For the next four decades Naipaul explored the legacy of colonialism, gathering a series of awards as he shifted between fiction and non-fiction. He won the WH Smith award in 1968 with a novel of a West Indian politician exiled in London, The Mimic Men, and the Booker prize in 1971 with a dark symphony of alienation, In a Free State. Awarding him the Nobel prize for literature in 2001, the Swedish Academy praised him for “having united perceptive narrative and incorruptible scrutiny in works that compel us to see the presence of suppressed histories”.

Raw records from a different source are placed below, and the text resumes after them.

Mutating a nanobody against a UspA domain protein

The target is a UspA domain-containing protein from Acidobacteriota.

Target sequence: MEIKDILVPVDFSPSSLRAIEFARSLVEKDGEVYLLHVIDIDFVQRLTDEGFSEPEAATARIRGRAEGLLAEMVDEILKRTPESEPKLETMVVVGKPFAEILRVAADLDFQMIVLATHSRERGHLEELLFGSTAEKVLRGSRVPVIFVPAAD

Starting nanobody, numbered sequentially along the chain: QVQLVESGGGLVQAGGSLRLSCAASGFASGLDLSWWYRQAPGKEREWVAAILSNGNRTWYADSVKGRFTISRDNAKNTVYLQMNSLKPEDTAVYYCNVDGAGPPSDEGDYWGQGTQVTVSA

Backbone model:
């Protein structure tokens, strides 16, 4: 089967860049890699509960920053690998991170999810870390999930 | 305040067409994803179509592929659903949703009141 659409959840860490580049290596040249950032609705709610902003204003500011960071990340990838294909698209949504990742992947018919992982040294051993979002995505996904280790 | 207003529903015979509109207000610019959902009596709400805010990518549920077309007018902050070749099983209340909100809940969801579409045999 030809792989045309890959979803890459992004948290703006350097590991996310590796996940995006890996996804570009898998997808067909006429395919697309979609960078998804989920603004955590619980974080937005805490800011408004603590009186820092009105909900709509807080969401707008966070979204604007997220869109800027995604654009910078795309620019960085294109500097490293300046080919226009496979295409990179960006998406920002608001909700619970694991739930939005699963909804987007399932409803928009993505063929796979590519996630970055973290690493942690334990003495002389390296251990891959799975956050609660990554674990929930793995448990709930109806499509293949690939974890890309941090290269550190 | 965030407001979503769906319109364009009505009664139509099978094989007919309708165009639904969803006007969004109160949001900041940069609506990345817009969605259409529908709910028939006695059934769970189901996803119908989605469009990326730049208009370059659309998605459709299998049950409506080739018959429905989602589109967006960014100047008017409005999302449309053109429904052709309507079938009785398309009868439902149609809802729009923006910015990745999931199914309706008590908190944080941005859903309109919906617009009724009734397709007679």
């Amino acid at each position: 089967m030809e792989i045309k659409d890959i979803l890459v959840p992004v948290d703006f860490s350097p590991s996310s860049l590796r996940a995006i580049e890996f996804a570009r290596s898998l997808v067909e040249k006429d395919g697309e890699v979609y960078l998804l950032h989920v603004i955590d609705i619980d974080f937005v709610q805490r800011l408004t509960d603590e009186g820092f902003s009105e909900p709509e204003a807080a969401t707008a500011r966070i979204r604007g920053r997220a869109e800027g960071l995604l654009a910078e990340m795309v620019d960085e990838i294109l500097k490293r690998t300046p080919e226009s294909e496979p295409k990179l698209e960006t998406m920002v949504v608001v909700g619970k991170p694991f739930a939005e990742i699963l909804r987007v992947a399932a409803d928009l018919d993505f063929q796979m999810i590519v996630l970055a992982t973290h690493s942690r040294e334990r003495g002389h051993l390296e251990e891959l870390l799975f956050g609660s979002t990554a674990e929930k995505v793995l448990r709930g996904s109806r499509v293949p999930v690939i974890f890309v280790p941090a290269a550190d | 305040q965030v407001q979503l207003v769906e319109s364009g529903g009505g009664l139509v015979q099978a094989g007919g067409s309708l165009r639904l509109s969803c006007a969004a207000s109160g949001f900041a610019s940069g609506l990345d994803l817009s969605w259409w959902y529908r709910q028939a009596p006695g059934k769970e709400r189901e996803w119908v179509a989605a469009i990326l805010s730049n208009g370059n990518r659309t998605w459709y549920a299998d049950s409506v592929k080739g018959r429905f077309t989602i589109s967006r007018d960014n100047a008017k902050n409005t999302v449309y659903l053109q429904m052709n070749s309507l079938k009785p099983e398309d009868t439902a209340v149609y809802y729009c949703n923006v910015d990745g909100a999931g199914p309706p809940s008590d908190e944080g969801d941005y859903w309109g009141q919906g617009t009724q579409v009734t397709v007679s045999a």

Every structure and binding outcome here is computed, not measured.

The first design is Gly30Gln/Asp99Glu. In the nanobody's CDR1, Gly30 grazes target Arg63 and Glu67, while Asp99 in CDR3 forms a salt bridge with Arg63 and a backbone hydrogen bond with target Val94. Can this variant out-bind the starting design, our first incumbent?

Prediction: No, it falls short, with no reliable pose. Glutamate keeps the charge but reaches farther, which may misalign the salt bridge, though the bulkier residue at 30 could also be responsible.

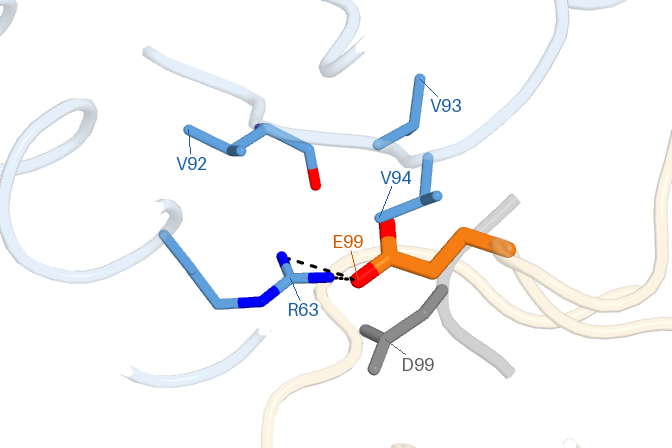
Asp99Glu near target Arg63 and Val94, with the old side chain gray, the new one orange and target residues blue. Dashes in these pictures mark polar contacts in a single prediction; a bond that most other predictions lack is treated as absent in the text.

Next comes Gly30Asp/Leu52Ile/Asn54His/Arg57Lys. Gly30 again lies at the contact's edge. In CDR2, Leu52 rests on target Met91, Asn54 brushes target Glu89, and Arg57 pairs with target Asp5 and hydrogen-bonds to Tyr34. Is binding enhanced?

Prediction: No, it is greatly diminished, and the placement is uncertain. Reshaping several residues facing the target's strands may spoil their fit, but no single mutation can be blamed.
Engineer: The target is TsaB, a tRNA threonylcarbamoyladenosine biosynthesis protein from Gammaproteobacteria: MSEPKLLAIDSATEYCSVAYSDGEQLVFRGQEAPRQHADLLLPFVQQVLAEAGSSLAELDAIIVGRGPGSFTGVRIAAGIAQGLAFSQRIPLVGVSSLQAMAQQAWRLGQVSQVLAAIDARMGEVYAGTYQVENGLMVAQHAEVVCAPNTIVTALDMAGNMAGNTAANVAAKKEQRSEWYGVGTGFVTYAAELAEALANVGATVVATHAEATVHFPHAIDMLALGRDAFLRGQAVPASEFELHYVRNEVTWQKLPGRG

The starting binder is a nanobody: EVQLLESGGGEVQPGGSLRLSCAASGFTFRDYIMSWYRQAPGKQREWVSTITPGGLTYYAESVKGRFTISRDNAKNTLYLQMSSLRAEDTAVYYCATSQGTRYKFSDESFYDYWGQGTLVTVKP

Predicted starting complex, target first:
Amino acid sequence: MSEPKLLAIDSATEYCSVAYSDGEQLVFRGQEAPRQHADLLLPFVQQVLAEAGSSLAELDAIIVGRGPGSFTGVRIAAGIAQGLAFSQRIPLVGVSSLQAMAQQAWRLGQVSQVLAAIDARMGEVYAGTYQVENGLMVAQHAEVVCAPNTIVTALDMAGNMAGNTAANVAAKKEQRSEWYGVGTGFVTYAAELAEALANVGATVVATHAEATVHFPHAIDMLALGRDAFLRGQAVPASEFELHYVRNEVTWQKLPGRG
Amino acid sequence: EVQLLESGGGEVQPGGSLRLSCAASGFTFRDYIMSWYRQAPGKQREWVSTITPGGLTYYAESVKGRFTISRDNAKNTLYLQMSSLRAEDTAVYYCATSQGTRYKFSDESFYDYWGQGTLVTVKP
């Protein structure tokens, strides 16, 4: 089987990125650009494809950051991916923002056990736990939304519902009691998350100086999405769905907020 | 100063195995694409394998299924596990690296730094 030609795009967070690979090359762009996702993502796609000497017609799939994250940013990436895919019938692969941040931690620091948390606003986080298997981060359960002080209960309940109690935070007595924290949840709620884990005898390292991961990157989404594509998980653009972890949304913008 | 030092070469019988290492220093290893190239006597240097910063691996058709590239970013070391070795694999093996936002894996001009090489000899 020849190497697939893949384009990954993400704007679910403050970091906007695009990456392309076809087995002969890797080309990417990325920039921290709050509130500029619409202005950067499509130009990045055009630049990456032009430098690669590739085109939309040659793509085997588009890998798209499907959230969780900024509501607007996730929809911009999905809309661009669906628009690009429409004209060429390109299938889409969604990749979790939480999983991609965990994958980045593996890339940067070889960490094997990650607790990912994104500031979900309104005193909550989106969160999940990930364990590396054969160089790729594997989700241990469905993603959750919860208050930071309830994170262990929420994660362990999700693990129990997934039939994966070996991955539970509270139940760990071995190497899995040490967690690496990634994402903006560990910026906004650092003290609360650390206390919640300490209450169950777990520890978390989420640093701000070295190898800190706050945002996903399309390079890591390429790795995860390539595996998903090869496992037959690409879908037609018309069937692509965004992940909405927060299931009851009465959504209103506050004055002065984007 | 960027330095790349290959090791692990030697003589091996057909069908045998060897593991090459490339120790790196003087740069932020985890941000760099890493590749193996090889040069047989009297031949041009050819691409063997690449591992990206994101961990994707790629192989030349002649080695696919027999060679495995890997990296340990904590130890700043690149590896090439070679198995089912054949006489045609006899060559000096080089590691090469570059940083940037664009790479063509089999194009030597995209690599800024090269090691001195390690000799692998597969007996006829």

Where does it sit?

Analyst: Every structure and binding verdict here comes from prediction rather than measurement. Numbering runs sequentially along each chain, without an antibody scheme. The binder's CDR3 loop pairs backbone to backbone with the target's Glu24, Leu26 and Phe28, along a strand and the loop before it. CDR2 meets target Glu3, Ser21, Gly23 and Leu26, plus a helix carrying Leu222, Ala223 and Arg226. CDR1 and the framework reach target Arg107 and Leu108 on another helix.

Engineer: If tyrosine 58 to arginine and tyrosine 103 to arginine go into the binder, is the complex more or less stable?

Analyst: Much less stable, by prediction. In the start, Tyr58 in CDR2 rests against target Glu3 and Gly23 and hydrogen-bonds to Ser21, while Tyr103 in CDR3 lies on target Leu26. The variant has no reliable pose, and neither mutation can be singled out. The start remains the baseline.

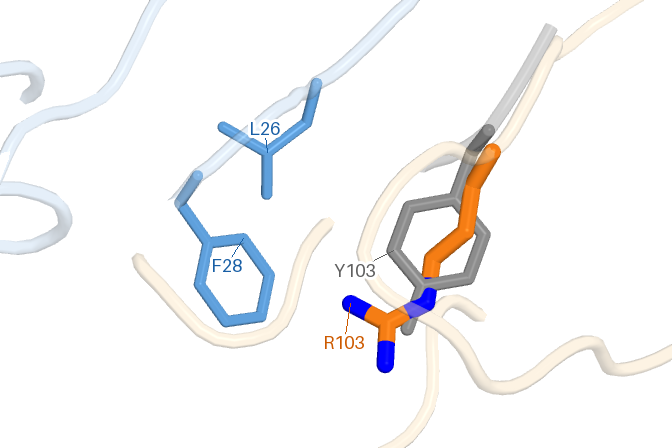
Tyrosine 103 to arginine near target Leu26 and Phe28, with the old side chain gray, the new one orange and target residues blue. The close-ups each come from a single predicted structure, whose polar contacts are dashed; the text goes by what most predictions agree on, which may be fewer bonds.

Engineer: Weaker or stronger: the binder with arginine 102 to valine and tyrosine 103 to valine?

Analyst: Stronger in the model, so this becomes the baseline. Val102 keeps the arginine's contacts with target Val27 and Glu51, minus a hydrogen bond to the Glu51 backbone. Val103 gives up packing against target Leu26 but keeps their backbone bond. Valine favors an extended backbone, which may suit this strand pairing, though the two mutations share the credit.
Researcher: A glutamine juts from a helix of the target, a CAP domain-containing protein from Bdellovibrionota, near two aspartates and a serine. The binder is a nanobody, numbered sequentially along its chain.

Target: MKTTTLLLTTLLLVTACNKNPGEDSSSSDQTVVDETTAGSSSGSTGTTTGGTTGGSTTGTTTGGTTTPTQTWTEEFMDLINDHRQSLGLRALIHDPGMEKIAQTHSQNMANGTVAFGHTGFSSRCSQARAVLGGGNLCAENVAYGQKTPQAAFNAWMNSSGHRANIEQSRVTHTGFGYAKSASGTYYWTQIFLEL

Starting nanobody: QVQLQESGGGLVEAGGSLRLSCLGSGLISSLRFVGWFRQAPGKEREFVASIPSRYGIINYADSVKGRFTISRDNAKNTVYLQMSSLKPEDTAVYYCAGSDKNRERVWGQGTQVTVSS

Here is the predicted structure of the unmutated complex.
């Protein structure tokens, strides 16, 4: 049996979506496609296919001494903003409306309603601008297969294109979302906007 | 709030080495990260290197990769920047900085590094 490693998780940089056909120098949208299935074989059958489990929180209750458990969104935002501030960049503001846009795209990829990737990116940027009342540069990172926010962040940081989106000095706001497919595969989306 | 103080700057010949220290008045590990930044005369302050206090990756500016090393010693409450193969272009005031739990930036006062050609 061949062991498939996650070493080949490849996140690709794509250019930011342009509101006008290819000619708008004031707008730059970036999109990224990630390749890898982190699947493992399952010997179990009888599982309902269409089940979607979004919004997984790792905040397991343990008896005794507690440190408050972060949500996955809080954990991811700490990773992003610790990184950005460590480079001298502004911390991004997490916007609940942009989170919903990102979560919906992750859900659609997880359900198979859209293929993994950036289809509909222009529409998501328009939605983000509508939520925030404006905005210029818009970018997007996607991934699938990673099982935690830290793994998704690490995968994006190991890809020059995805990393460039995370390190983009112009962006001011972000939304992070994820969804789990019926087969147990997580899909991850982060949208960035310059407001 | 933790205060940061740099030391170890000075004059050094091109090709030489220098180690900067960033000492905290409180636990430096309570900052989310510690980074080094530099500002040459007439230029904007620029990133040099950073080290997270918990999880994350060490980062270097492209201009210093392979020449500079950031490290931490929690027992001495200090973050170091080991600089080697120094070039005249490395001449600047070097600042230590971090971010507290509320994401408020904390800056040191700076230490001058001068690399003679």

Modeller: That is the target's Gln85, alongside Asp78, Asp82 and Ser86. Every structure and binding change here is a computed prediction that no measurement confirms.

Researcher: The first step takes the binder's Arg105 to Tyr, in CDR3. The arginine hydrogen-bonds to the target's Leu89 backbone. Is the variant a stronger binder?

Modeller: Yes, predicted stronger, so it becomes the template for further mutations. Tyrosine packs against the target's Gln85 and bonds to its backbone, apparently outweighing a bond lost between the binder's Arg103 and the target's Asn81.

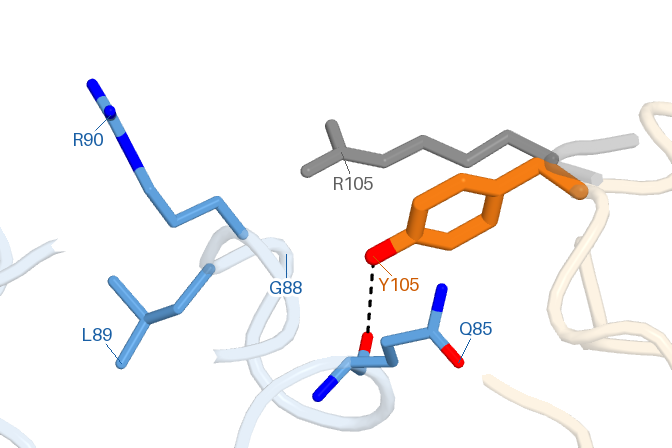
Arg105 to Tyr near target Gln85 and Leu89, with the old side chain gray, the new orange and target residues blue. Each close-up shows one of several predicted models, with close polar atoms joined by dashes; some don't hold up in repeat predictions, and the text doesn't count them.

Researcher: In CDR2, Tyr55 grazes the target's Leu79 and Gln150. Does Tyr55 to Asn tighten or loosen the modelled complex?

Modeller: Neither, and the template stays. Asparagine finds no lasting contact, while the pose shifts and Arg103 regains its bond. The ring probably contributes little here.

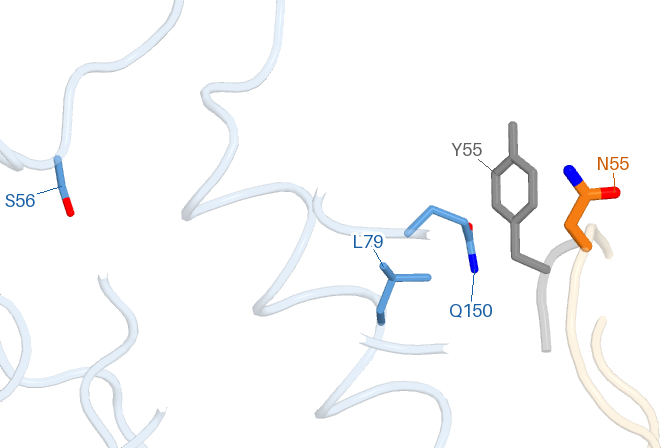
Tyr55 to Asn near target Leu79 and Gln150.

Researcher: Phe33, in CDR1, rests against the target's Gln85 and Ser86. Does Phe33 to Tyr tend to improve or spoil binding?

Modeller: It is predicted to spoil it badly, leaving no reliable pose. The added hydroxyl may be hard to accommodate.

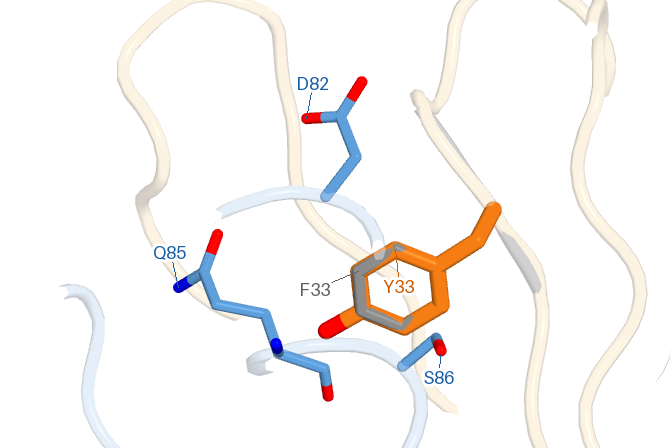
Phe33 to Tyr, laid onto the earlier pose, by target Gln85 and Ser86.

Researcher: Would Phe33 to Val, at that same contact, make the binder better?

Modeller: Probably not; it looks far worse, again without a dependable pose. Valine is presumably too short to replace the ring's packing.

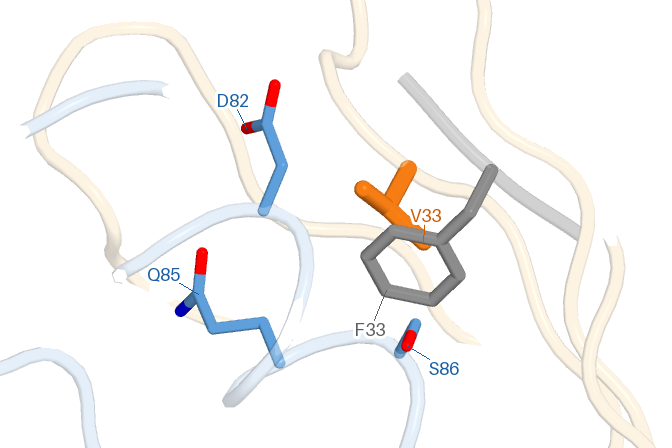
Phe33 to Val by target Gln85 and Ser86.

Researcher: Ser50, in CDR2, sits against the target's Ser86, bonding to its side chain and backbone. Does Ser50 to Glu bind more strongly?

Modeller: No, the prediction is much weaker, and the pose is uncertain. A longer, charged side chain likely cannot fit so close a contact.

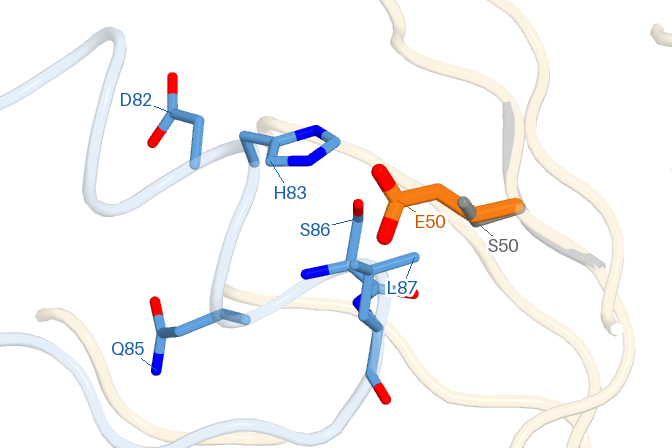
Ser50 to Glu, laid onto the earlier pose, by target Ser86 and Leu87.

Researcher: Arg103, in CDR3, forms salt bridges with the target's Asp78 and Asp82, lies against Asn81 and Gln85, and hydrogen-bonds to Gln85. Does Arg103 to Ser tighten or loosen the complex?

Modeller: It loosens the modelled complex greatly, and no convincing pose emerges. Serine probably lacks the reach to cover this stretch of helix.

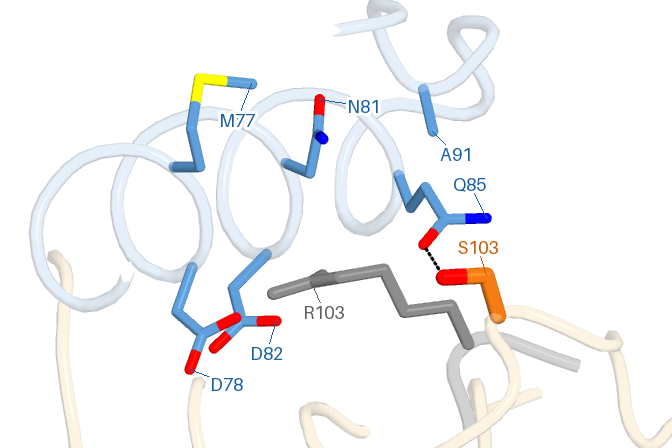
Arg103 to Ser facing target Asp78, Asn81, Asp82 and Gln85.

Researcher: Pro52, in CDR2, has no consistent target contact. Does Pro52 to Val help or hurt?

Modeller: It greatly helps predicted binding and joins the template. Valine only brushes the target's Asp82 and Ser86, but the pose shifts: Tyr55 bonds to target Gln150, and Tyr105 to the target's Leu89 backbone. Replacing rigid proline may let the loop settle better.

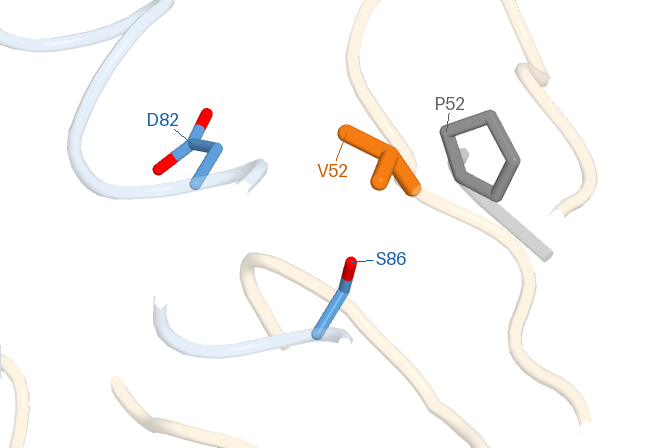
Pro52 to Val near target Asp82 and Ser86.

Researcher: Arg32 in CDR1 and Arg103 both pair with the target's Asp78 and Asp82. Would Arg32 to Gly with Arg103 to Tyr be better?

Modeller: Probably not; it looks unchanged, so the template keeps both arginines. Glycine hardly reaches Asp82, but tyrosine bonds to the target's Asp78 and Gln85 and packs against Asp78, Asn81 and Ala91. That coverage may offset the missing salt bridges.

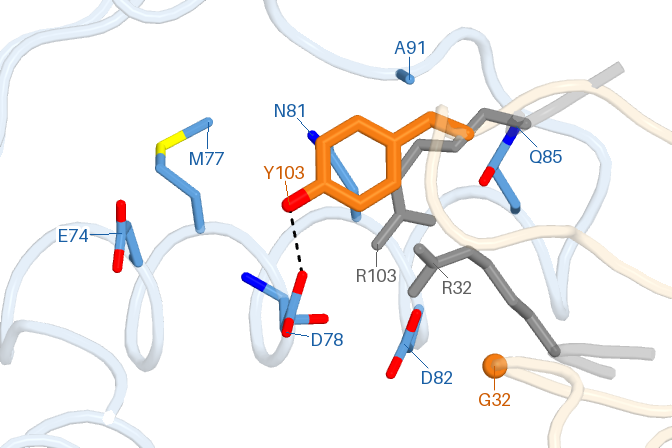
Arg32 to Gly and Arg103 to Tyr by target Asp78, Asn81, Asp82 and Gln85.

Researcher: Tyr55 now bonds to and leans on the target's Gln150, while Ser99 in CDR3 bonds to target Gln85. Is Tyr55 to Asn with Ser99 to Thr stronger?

Meanwhile he offered gloomy portraits of India, Africa and Islam in a series of travelogues including 1964’s An Area of Darkness, 1980’s A Congo Diary and 1981’s Among the Believers. For critics such as Edward Said, Naipaul became “a witness for the western prosecution”, making the case that “we ‘non-whites’ are the cause of all our problems”. Not only was he “not interested in the third world at all”, Said argued, but his accounts were “ignorant, illiterate, and cliche-ridden … Naipaul’s account of the Islamic, Latin American, African, Indian and Caribbean worlds totally ignores a massive infusion of critical scholarship about those regions in favour of the tritest, cheapest and the easiest of colonial mythologies about wogs and darkies”.
Naipaul was never afraid of controversy, comparing the “calamitous effect” of Islam to colonialism in 2001 and suggesting a decade later that “within a paragraph or two” he could tell if a piece of writing “is by a woman or not”. A dispute with Paul Theroux that began in 1996 lasted for 15 years before Ian McEwan brokered a rapprochement at the Hay festival. Naipaul’s long-running feud with Walcott proved less tractable, reaching its nadir with the poet’s 2008 attack on his fellow Nobel laureate: “I have been bitten, I must avoid infection / Or else I’ll be as dead as Naipaul’s fiction.”
His reputation suffered after announcing to the New Yorker in 1994 that he had been “a great prostitute man” during his marriage to Patricia Hale, and declined further in 2008 after admitting to his biographer Patrick French a long-running affair with Margaret Gooding in which he was “very violent”.
But Naipaul professed to be unconcerned by criticism of his work, as he explained to the Observer in 2008. “When I read those things, I am immensely amused,” he said. “They don’t wound me at all.”